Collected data
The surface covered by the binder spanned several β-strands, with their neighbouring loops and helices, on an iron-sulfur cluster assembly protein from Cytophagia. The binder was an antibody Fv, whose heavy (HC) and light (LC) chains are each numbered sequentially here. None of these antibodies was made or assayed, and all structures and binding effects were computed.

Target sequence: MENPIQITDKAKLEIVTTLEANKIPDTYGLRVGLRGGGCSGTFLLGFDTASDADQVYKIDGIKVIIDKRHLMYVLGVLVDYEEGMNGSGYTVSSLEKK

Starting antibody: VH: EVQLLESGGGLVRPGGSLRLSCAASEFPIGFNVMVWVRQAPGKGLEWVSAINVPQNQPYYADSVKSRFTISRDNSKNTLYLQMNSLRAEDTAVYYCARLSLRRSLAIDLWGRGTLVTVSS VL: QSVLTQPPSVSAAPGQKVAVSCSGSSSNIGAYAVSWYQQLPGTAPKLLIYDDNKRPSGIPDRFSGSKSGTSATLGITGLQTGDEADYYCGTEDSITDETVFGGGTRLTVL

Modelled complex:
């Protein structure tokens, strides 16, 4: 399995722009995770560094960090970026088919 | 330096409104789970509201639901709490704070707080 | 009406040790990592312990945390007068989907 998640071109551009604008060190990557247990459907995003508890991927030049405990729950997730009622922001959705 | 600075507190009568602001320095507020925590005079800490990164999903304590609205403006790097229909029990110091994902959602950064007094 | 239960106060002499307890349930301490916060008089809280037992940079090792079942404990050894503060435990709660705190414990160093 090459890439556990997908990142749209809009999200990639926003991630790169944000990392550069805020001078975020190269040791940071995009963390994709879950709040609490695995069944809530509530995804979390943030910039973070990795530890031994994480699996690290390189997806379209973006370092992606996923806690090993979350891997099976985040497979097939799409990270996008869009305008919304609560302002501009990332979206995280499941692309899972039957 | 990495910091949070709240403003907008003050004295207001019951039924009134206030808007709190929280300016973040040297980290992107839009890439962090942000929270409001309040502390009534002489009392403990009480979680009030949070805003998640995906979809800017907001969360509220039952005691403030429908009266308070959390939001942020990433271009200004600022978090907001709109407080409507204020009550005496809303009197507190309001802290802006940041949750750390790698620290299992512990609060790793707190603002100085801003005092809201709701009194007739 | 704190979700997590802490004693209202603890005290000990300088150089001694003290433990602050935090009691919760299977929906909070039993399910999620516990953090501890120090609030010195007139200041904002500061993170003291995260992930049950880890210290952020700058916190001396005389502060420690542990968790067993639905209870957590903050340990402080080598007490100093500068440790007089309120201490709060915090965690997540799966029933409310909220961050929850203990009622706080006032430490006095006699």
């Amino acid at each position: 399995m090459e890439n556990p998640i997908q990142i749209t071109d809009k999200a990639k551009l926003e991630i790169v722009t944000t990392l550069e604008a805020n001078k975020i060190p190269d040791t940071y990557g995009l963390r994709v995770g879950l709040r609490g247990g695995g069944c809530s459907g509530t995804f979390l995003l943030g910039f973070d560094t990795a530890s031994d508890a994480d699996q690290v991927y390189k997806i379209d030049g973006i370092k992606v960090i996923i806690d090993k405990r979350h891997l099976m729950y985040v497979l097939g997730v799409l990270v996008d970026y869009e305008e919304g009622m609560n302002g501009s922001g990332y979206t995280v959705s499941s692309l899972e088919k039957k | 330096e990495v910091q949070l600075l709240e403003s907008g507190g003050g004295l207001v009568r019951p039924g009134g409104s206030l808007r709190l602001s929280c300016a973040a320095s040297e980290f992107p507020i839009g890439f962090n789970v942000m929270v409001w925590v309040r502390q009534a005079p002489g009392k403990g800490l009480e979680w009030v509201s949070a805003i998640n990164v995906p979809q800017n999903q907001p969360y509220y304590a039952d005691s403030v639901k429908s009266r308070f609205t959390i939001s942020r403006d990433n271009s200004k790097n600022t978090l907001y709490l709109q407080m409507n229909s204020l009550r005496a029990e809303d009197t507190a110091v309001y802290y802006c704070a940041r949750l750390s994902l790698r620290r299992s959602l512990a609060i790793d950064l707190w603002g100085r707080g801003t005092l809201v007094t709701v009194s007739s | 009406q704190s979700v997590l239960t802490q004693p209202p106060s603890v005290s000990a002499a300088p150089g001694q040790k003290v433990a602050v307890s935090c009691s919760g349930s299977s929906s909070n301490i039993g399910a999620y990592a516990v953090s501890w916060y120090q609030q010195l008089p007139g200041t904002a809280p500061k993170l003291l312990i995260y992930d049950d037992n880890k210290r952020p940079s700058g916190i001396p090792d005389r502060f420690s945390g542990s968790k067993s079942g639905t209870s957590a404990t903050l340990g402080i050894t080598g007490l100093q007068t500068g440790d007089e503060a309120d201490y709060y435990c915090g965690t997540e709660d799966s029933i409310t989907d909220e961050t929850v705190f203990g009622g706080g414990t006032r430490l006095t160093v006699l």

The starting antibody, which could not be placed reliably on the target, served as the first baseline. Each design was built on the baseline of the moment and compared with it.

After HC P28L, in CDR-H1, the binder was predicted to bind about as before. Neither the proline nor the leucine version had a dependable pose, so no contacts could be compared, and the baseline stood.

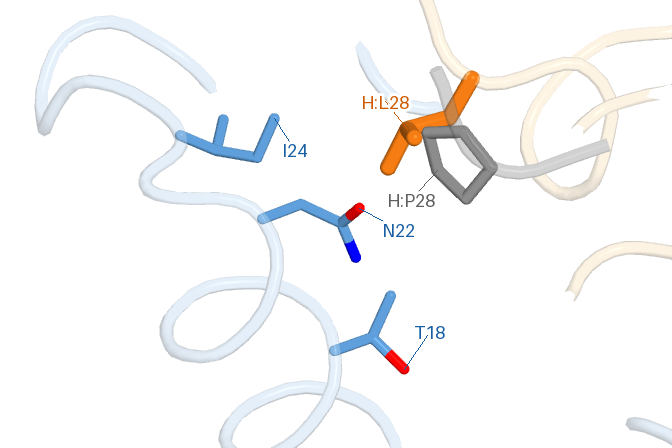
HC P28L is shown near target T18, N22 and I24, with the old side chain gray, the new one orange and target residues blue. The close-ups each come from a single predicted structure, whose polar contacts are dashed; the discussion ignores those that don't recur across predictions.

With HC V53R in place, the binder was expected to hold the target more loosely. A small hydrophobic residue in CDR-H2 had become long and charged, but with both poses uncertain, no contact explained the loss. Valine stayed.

*WHAT YOU NEED TO DO*. Pictures do not belong in the copy. Reproduce the rest of the data exactly.

*SOLVED PROBLEM*.
The surface covered by the binder spanned several β-strands, with their neighbouring loops and helices, on an iron-sulfur cluster assembly protein from Cytophagia. The binder was an antibody Fv, whose heavy (HC) and light (LC) chains are each numbered sequentially here. None of these antibodies was made or assayed, and all structures and binding effects were computed.

Target sequence: MENPIQITDKAKLEIVTTLEANKIPDTYGLRVGLRGGGCSGTFLLGFDTASDADQVYKIDGIKVIIDKRHLMYVLGVLVDYEEGMNGSGYTVSSLEKK

Starting antibody: VH: EVQLLESGGGLVRPGGSLRLSCAASEFPIGFNVMVWVRQAPGKGLEWVSAINVPQNQPYYADSVKSRFTISRDNSKNTLYLQMNSLRAEDTAVYYCARLSLRRSLAIDLWGRGTLVTVSS VL: QSVLTQPPSVSAAPGQKVAVSCSGSSSNIGAYAVSWYQQLPGTAPKLLIYDDNKRPSGIPDRFSGSKSGTSATLGITGLQTGDEADYYCGTEDSITDETVFGGGTRLTVL

Modelled complex:
């Protein structure tokens, strides 16, 4: 399995722009995770560094960090970026088919 | 330096409104789970509201639901709490704070707080 | 009406040790990592312990945390007068989907 998640071109551009604008060190990557247990459907995003508890991927030049405990729950997730009622922001959705 | 600075507190009568602001320095507020925590005079800490990164999903304590609205403006790097229909029990110091994902959602950064007094 | 239960106060002499307890349930301490916060008089809280037992940079090792079942404990050894503060435990709660705190414990160093 090459890439556990997908990142749209809009999200990639926003991630790169944000990392550069805020001078975020190269040791940071995009963390994709879950709040609490695995069944809530509530995804979390943030910039973070990795530890031994994480699996690290390189997806379209973006370092992606996923806690090993979350891997099976985040497979097939799409990270996008869009305008919304609560302002501009990332979206995280499941692309899972039957 | 990495910091949070709240403003907008003050004295207001019951039924009134206030808007709190929280300016973040040297980290992107839009890439962090942000929270409001309040502390009534002489009392403990009480979680009030949070805003998640995906979809800017907001969360509220039952005691403030429908009266308070959390939001942020990433271009200004600022978090907001709109407080409507204020009550005496809303009197507190309001802290802006940041949750750390790698620290299992512990609060790793707190603002100085801003005092809201709701009194007739 | 704190979700997590802490004693209202603890005290000990300088150089001694003290433990602050935090009691919760299977929906909070039993399910999620516990953090501890120090609030010195007139200041904002500061993170003291995260992930049950880890210290952020700058916190001396005389502060420690542990968790067993639905209870957590903050340990402080080598007490100093500068440790007089309120201490709060915090965690997540799966029933409310909220961050929850203990009622706080006032430490006095006699």
């Amino acid at each position: 399995m090459e890439n556990p998640i997908q990142i749209t071109d809009k999200a990639k551009l926003e991630i790169v722009t944000t990392l550069e604008a805020n001078k975020i060190p190269d040791t940071y990557g995009l963390r994709v995770g879950l709040r609490g247990g695995g069944c809530s459907g509530t995804f979390l995003l943030g910039f973070d560094t990795a530890s031994d508890a994480d699996q690290v991927y390189k997806i379209d030049g973006i370092k992606v960090i996923i806690d090993k405990r979350h891997l099976m729950y985040v497979l097939g997730v799409l990270v996008d970026y869009e305008e919304g009622m609560n302002g501009s922001g990332y979206t995280v959705s499941s692309l899972e088919k039957k | 330096e990495v910091q949070l600075l709240e403003s907008g507190g003050g004295l207001v009568r019951p039924g009134g409104s206030l808007r709190l602001s929280c300016a973040a320095s040297e980290f992107p507020i839009g890439f962090n789970v942000m929270v409001w925590v309040r502390q009534a005079p002489g009392k403990g800490l009480e979680w009030v509201s949070a805003i998640n990164v995906p979809q800017n999903q907001p969360y509220y304590a039952d005691s403030v639901k429908s009266r308070f609205t959390i939001s942020r403006d990433n271009s200004k790097n600022t978090l907001y709490l709109q407080m409507n229909s204020l009550r005496a029990e809303d009197t507190a110091v309001y802290y802006c704070a940041r949750l750390s994902l790698r620290r299992s959602l512990a609060i790793d950064l707190w603002g100085r707080g801003t005092l809201v007094t709701v009194s007739s | 009406q704190s979700v997590l239960t802490q004693p209202p106060s603890v005290s000990a002499a300088p150089g001694q040790k003290v433990a602050v307890s935090c009691s919760g349930s299977s929906s909070n301490i039993g399910a999620y990592a516990v953090s501890w916060y120090q609030q010195l008089p007139g200041t904002a809280p500061k993170l003291l312990i995260y992930d049950d037992n880890k210290r952020p940079s700058g916190i001396p090792d005389r502060f420690s945390g542990s968790k067993s079942g639905t209870s957590a404990t903050l340990g402080i050894t080598g007490l100093q007068t500068g440790d007089e503060a309120d201490y709060y435990c915090g965690t997540e709660d799966s029933i409310t989907d909220e961050t929850v705190f203990g009622g706080g414990t006032r430490l006095t160093v006699l």

The starting antibody, which could not be placed reliably on the target, served as the first baseline. Each design was built on the baseline of the moment and compared with it.

After HC P28L, in CDR-H1, the binder was predicted to bind about as before. Neither the proline nor the leucine version had a dependable pose, so no contacts could be compared, and the baseline stood.

HC P28L is shown near target T18, N22 and I24, with the old side chain gray, the new one orange and target residues blue. The close-ups each come from a single predicted structure, whose polar contacts are dashed; the discussion ignores those that don't recur across predictions.

With HC V53R in place, the binder was expected to hold the target more loosely. A small hydrophobic residue in CDR-H2 had become long and charged, but with both poses uncertain, no contact explained the loss. Valine stayed.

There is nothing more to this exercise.